Joseph Goodman, a wealthy business owner in Washington State, led police on a high-speed chase while drunk, and despite having a blood alcohol level twice the legal limit (and despite the fact that it was his seventh DUI), he was given a year of work-release from jail, requiring him to spend nights and weekends in jail but allowing him to go to work in the day. In February 2014, he was even allowed to travel to New York for the Super Bowl. Why such lenience? Because according to the judge, to jail him outright would harm his business and employees.355 It’s the same logic that led a Colorado prosecutor not to seek felony charges against Martin Joel Erzinger after he ran over a bicyclist and fled the scene in 2010. Erzinger, a hedge fund manager for Smith Barney, was considered too important to jail.
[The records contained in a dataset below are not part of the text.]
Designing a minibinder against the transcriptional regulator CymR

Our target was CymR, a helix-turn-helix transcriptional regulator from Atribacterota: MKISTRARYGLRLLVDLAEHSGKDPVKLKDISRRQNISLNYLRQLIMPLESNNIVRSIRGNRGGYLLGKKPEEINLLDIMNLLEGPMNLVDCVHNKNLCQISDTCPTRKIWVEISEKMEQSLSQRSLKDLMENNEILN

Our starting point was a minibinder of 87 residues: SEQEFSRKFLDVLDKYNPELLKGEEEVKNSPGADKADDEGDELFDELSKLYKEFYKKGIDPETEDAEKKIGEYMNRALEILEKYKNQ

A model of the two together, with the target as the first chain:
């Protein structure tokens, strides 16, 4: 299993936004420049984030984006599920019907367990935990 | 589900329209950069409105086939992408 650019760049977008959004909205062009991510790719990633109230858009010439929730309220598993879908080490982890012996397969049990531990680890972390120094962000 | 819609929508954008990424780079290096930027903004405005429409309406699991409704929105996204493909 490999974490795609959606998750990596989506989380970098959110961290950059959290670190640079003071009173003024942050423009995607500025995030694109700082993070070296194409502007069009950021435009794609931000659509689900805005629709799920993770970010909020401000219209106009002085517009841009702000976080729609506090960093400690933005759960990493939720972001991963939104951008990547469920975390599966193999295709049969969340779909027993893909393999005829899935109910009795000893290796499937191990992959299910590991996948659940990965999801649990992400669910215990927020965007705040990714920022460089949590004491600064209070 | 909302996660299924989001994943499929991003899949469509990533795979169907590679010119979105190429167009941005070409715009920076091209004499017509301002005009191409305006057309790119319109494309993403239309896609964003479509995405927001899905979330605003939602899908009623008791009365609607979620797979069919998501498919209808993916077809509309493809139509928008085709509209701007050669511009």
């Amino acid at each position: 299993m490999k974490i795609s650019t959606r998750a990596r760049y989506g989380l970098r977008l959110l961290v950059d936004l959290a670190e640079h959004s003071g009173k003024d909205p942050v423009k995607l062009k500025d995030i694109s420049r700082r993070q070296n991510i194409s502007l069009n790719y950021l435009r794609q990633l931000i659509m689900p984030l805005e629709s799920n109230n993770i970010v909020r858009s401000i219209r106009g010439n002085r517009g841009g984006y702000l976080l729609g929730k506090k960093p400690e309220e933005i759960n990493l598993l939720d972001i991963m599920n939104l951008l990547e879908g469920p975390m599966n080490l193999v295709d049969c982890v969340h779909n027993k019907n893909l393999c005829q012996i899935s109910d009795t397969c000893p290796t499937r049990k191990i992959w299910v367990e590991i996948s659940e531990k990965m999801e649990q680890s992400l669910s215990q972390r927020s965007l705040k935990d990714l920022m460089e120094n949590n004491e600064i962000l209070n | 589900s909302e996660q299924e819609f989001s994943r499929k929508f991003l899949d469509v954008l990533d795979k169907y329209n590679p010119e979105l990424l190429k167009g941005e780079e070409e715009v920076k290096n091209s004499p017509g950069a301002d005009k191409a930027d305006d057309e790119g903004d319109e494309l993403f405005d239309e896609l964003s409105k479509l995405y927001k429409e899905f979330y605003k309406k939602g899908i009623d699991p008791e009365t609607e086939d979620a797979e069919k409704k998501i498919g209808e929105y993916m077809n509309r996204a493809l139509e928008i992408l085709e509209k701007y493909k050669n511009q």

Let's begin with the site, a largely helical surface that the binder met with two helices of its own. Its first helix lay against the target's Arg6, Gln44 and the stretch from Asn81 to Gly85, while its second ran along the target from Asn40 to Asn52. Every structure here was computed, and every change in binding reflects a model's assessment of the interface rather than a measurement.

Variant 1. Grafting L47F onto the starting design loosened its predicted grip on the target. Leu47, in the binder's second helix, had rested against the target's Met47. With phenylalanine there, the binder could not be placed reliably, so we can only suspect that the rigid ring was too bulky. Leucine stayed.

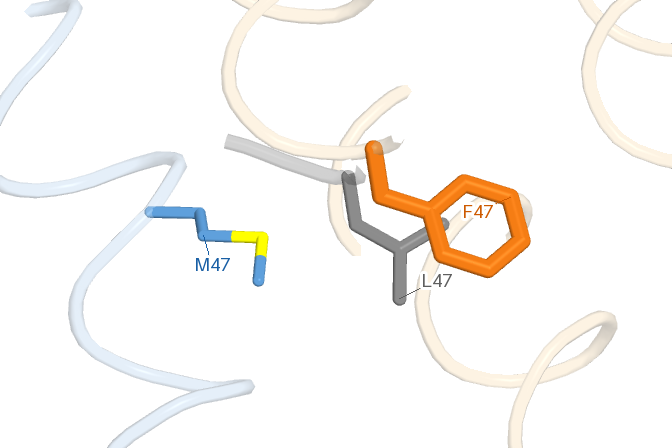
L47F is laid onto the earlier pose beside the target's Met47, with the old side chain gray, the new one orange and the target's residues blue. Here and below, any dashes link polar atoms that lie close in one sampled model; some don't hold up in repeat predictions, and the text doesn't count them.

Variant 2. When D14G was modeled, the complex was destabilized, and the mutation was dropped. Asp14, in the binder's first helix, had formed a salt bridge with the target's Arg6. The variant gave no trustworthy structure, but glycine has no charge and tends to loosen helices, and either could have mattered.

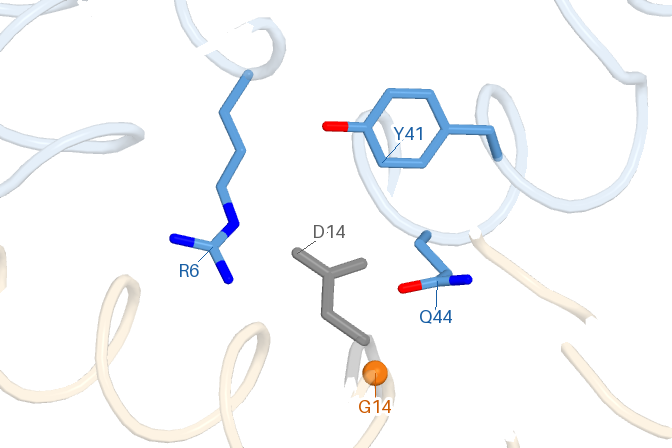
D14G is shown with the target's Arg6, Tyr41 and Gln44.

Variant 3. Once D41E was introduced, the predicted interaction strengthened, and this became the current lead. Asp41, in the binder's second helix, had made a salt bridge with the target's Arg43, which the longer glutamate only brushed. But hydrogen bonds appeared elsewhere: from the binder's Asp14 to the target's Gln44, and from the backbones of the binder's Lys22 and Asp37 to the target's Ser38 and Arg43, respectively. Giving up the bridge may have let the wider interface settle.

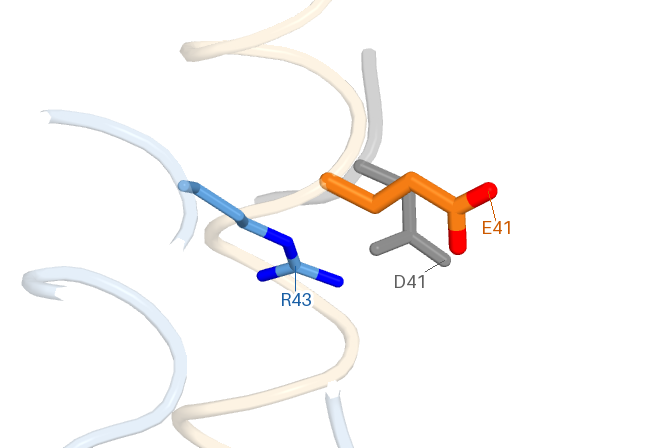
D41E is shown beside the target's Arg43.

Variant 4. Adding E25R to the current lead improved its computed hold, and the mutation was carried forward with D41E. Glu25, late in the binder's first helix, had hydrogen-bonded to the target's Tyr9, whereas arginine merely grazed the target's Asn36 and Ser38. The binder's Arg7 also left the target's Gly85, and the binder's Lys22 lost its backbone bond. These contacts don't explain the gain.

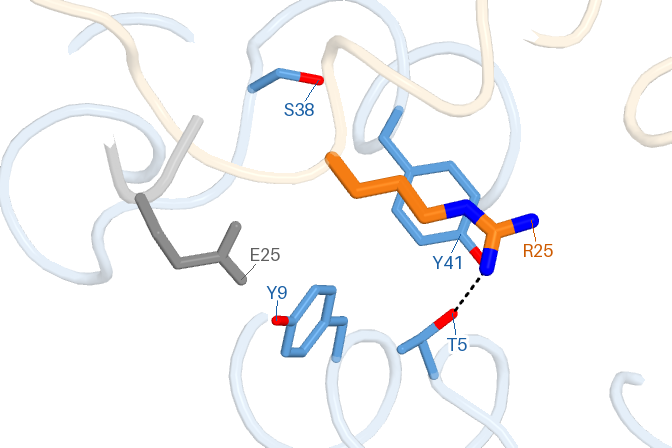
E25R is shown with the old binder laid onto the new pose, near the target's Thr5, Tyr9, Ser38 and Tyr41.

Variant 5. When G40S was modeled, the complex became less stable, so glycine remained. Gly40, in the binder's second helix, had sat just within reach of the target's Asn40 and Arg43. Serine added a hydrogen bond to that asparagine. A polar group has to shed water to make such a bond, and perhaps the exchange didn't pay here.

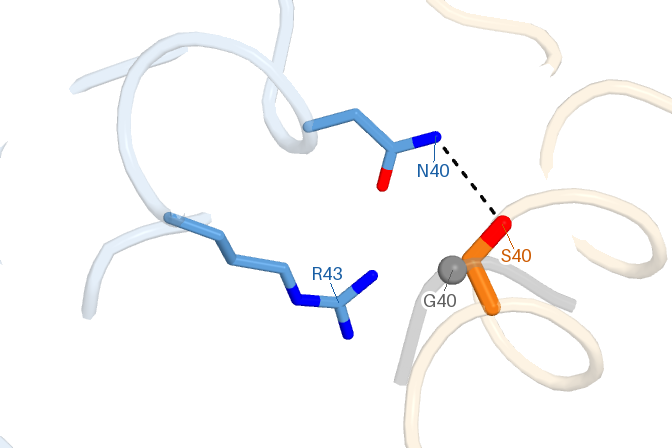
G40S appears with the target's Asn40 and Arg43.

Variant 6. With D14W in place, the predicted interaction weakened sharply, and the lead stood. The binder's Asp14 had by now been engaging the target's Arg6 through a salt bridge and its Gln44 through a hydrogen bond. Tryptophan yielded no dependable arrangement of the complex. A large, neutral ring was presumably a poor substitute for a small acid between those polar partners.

In the words of District Attorney Mark Hurlbert, “Felony convictions have some pretty serious job implications for someone in Mr. Erzinger’s profession.” Because Erzinger oversees more than $1 billion in assets for his rich clients, the D.A. feared that serious punishment would harm the interests of those “ultra-high net worth” individuals, and so he sought only misdemeanor charges that would not carry jail time. Even though Erzinger left the critically injured cyclist for dead and failed to report the incident, prosecutors thought it best to go easy on him.356

The courts are especially lenient on those who are heirs to large fortunes. In the past year, heirs to S.C. Johnson and Sons and DuPont managed to get off lightly for serious offenses in a way that no poor defendant in their position could have. Billionaire Samuel Curtis Johnson III confessed to sexually assaulting his stepdaughter on numerous occasions but was only given four months in prison. His attorney argued, and the judge apparently agreed, that hard time should be reserved for “maximum defendants” rather than wealthy scions like Johnson.357 As for the DuPont heir, although convicted of raping his daughter, Robert Richards IV avoided jail time and was only sentenced to sex offender treatment, because, as the judge put it, he would “not fare well” in prison.358 Apparently if you’re wealthy and white, prison is too harsh for you no matter your crimes, while for Americans who are poor (and especially Americans of color), incarceration is still the preferred option. Such is a justice system in a culture of cruelty, operating under the affluence of a small self-valorizing minority that is given permission to prey upon the citizenry. Clearly, when modern-day Scrooges ask, “Are there no workhouses? No prisons?” they are only inquiring as to their availability for the poor and struggling.